**EXCERPTED RECORDS:**
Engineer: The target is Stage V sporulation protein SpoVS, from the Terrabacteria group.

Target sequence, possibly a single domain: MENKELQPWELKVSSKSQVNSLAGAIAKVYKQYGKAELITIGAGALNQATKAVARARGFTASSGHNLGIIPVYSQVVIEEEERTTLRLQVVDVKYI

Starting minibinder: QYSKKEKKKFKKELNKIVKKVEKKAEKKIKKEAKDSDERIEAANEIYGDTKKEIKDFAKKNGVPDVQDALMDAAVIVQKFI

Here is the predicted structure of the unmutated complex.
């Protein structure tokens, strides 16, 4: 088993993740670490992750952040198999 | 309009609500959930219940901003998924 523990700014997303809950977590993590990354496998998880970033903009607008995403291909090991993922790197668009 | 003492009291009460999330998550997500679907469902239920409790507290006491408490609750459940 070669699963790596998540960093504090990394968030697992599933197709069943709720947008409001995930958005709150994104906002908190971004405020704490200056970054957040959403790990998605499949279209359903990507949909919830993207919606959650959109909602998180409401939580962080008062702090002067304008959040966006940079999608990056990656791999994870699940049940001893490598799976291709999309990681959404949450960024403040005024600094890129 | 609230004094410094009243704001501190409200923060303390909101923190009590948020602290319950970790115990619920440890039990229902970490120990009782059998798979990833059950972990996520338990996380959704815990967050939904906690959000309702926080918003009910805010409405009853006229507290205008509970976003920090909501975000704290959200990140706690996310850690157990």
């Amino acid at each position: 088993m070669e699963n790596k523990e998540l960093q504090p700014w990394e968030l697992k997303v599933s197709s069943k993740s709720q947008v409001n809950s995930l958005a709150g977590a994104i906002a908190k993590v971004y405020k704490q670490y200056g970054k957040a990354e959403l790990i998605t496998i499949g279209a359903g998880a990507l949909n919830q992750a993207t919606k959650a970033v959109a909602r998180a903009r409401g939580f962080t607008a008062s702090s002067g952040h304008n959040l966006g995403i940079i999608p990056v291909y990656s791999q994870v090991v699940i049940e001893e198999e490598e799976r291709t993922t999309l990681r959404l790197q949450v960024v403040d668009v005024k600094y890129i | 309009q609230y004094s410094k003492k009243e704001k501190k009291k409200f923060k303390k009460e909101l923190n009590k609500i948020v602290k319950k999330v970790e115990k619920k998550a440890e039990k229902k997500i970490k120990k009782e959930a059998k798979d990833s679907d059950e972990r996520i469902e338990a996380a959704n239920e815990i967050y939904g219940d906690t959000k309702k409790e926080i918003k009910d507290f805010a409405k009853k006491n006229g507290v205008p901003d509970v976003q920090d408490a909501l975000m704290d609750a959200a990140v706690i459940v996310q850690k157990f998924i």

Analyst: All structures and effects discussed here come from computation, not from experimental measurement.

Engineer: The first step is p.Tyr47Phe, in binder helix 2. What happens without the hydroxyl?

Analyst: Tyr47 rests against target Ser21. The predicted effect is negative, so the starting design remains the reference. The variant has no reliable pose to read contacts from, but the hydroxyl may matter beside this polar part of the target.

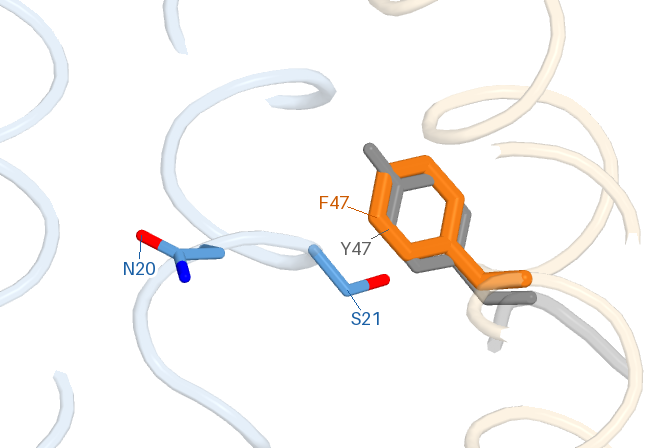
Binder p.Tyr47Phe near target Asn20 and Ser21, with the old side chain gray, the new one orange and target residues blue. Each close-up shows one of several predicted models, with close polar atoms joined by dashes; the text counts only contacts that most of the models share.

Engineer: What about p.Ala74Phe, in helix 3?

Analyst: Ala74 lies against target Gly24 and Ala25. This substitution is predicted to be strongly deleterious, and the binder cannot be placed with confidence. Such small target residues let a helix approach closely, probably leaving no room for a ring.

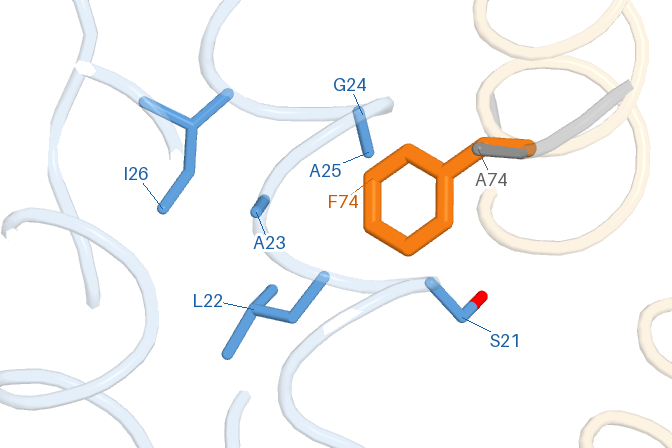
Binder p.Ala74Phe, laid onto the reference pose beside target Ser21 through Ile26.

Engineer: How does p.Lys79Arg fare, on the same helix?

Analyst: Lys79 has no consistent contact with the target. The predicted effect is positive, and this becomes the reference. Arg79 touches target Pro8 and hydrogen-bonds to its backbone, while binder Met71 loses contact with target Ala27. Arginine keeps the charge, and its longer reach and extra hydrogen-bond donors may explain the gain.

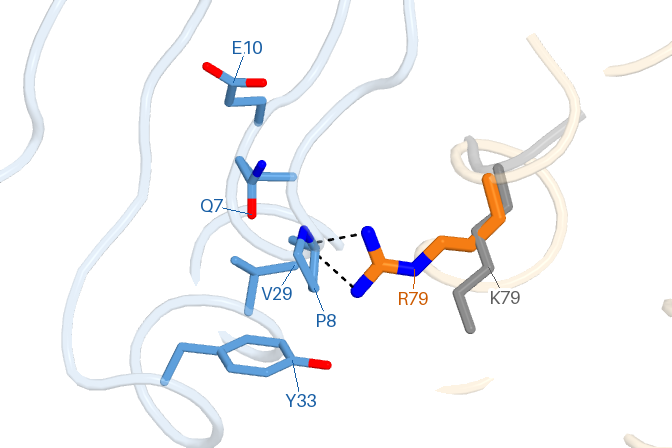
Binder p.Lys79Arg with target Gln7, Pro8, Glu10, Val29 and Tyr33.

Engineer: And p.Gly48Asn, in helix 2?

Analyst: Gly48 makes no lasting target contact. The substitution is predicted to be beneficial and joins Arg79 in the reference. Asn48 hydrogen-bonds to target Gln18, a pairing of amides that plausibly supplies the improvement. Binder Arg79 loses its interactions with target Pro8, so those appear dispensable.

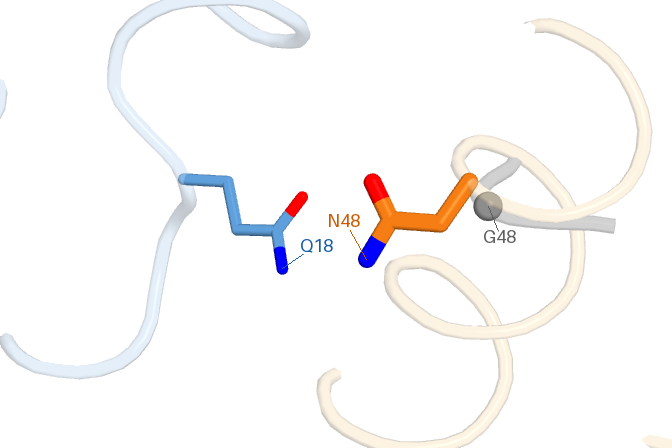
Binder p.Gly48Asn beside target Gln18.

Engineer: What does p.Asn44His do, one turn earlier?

**TASK DIRECTIONS:** Please write out the material word for word from its first line through the line holding "structure tokens, strides", including both, and no line past it.

**EXERCISE RESULT:**
Engineer: The target is Stage V sporulation protein SpoVS, from the Terrabacteria group.

Target sequence, possibly a single domain: MENKELQPWELKVSSKSQVNSLAGAIAKVYKQYGKAELITIGAGALNQATKAVARARGFTASSGHNLGIIPVYSQVVIEEEERTTLRLQVVDVKYI

Starting minibinder: QYSKKEKKKFKKELNKIVKKVEKKAEKKIKKEAKDSDERIEAANEIYGDTKKEIKDFAKKNGVPDVQDALMDAAVIVQKFI

Here is the predicted structure of the unmutated complex.
């Protein structure tokens, strides 16, 4: 088993993740670490992750952040198999 | 309009609500959930219940901003998924 523990700014997303809950977590993590990354496998998880970033903009607008995403291909090991993922790197668009 | 003492009291009460999330998550997500679907469902239920409790507290006491408490609750459940 070669699963790596998540960093504090990394968030697992599933197709069943709720947008409001995930958005709150994104906002908190971004405020704490200056970054957040959403790990998605499949279209359903990507949909919830993207919606959650959109909602998180409401939580962080008062702090002067304008959040966006940079999608990056990656791999994870699940049940001893490598799976291709999309990681959404949450960024403040005024600094890129 | 609230004094410094009243704001501190409200923060303390909101923190009590948020602290319950970790115990619920440890039990229902970490120990009782059998798979990833059950972990996520338990996380959704815990967050939904906690959000309702926080918003009910805010409405009853006229507290205008509970976003920090909501975000704290959200990140706690996310850690157990």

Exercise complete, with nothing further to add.